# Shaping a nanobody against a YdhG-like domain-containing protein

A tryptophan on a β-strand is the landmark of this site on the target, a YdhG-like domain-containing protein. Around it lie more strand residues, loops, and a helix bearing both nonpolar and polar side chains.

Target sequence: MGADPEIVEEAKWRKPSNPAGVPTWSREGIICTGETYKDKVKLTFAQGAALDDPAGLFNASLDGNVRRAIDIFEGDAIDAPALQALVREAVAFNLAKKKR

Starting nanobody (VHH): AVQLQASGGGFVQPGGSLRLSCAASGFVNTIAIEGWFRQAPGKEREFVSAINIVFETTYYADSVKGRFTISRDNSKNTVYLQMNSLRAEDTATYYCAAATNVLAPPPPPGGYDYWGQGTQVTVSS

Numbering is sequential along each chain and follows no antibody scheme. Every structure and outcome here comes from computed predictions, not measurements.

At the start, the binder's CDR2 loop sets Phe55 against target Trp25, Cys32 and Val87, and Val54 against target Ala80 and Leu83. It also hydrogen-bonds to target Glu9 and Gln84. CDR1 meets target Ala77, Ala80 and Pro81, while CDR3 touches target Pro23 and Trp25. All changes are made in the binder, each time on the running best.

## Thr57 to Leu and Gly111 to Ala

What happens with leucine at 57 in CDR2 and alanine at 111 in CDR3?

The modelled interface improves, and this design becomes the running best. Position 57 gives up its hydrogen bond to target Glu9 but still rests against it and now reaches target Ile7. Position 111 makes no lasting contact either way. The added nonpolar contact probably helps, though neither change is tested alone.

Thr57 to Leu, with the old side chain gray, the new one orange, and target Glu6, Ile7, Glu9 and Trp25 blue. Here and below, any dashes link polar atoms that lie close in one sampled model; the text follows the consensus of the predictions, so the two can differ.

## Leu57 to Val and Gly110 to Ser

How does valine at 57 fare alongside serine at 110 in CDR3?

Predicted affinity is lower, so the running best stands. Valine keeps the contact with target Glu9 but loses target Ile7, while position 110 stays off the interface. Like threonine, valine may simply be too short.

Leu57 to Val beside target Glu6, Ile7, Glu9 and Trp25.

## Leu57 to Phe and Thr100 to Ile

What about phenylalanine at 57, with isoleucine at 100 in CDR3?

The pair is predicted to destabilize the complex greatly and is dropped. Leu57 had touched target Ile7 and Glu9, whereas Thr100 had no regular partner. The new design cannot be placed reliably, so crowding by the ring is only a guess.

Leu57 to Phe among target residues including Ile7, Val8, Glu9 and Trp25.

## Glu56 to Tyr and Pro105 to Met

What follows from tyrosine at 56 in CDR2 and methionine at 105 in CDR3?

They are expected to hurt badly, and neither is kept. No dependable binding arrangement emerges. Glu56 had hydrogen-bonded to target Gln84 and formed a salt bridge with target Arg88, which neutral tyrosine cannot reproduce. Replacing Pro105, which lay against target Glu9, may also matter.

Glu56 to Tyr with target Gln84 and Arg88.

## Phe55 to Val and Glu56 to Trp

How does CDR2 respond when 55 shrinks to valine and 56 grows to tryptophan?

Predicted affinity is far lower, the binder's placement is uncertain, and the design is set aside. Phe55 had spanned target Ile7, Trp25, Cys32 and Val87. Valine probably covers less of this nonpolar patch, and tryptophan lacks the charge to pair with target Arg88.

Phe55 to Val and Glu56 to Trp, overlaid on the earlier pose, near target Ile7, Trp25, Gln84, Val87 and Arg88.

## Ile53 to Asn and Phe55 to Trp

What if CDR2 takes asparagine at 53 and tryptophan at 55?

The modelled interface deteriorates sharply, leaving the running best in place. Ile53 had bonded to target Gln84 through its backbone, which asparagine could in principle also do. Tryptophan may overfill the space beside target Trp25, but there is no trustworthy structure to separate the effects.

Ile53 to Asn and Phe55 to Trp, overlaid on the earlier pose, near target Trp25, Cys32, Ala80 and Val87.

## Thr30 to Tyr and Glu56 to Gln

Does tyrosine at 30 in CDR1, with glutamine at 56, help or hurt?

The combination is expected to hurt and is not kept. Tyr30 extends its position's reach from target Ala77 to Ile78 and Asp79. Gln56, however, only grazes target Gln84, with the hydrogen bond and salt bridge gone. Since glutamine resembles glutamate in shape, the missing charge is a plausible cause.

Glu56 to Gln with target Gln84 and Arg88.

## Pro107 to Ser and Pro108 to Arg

...

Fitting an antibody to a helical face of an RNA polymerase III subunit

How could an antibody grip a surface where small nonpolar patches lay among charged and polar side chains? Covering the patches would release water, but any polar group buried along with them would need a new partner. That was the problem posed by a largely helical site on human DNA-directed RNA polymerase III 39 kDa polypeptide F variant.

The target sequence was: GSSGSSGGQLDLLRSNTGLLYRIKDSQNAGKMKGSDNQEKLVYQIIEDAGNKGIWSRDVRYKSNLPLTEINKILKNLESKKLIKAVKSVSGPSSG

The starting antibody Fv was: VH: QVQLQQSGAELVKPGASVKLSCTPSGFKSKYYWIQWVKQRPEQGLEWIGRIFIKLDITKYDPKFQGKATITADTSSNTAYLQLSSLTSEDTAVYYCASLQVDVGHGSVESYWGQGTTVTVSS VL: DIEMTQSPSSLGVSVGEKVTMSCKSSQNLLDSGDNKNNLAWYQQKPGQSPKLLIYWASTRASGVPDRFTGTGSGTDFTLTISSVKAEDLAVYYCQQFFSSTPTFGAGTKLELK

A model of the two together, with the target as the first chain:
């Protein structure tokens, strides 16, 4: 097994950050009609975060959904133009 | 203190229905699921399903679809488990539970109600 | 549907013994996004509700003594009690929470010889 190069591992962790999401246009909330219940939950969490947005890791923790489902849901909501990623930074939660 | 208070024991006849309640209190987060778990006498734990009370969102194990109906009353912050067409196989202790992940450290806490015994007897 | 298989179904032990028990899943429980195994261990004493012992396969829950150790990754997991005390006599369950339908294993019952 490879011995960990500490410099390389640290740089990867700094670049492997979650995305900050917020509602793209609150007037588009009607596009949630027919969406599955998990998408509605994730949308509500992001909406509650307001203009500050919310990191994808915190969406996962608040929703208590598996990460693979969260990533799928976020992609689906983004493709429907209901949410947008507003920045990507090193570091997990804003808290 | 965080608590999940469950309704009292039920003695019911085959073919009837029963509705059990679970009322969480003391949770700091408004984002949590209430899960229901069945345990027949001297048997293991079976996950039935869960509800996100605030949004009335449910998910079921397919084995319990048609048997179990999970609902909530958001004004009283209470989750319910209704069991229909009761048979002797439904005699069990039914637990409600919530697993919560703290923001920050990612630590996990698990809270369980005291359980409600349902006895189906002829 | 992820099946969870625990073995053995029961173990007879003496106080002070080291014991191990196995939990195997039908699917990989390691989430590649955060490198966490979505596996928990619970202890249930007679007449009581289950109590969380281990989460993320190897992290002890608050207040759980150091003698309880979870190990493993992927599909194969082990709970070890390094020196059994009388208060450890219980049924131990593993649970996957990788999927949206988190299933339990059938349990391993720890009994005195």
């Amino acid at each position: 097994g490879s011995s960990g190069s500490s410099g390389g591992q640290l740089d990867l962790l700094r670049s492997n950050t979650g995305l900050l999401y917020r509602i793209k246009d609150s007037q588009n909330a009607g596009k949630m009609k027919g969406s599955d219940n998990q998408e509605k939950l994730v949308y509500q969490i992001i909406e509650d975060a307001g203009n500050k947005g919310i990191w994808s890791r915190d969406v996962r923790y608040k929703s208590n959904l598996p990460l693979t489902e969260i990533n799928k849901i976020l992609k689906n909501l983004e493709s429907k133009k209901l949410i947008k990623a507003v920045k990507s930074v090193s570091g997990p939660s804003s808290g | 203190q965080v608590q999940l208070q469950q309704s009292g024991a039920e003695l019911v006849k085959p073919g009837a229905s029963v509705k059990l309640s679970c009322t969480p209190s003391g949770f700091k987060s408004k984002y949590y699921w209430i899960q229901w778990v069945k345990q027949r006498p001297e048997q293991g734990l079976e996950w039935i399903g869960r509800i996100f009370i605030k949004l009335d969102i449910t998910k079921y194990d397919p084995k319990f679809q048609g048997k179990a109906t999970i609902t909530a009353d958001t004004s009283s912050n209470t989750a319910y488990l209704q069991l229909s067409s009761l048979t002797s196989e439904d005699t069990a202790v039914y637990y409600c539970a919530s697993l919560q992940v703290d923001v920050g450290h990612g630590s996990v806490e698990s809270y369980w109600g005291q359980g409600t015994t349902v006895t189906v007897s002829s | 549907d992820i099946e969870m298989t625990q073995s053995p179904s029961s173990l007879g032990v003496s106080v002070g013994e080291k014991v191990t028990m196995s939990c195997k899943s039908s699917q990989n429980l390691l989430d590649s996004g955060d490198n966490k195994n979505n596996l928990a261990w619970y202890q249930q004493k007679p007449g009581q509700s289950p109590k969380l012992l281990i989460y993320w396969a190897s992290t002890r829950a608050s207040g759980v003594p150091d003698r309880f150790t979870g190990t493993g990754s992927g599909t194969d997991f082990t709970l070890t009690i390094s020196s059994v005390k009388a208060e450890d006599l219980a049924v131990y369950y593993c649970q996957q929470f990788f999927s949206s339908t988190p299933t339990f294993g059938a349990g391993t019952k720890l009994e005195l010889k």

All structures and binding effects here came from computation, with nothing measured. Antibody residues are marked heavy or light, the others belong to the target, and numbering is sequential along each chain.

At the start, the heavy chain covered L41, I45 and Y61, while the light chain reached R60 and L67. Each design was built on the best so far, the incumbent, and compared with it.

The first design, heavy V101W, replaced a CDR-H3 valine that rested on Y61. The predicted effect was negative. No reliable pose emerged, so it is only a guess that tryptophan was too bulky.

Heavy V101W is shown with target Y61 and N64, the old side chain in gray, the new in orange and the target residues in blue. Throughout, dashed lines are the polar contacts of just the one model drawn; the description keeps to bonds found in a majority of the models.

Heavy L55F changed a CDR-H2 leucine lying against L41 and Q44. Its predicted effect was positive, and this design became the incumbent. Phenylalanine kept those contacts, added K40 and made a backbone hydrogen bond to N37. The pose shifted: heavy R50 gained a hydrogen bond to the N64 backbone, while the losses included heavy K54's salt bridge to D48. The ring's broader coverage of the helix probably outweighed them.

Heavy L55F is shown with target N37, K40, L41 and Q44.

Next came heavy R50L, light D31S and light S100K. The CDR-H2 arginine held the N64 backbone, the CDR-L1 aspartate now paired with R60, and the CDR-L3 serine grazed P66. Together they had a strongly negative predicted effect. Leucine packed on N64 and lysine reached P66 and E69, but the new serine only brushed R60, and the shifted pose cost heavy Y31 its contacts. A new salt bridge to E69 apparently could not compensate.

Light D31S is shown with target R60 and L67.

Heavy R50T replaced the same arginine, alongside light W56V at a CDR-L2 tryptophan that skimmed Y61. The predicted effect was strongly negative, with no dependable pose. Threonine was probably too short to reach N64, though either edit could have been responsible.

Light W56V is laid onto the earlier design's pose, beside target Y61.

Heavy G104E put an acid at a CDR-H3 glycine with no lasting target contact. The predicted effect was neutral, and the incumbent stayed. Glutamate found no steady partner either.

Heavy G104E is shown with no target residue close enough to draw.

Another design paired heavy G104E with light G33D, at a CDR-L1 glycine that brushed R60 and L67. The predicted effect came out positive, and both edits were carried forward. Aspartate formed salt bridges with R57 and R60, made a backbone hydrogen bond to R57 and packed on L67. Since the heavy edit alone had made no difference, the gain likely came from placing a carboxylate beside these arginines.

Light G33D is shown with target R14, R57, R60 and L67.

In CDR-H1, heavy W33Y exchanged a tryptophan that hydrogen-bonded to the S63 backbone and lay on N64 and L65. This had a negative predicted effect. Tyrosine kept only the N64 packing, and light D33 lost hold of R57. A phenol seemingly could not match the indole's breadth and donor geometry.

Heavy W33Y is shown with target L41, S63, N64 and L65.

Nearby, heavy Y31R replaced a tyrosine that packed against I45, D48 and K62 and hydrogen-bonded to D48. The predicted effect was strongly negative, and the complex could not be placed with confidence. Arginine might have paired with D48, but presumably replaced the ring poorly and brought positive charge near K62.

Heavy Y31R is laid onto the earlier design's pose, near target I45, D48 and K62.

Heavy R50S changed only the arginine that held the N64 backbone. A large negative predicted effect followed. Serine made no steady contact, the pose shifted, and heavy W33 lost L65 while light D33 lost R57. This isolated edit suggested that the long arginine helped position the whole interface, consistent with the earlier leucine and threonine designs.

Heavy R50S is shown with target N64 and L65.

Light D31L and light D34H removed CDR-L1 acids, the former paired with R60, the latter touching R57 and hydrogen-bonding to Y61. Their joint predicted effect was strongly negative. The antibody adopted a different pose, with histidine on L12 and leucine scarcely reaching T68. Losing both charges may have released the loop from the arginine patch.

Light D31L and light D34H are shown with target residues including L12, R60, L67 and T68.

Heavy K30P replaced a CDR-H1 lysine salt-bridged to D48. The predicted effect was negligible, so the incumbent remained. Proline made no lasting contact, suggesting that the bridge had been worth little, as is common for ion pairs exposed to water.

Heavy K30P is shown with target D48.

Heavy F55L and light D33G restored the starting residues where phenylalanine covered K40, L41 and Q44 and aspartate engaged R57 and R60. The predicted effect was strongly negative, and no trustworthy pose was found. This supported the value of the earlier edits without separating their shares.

## EXERCISE
Using the listing above, return word for word each line from the one that has "The combination is" through the one that has "## Pro107 to Ser and Pro108 to Arg", and no line outside that range.

## THE COMPLETED TASK
The combination is expected to hurt and is not kept. Tyr30 extends its position's reach from target Ala77 to Ile78 and Asp79. Gln56, however, only grazes target Gln84, with the hydrogen bond and salt bridge gone. Since glutamine resembles glutamate in shape, the missing charge is a plausible cause.

Glu56 to Gln with target Gln84 and Arg88.

## Pro107 to Ser and Pro108 to Arg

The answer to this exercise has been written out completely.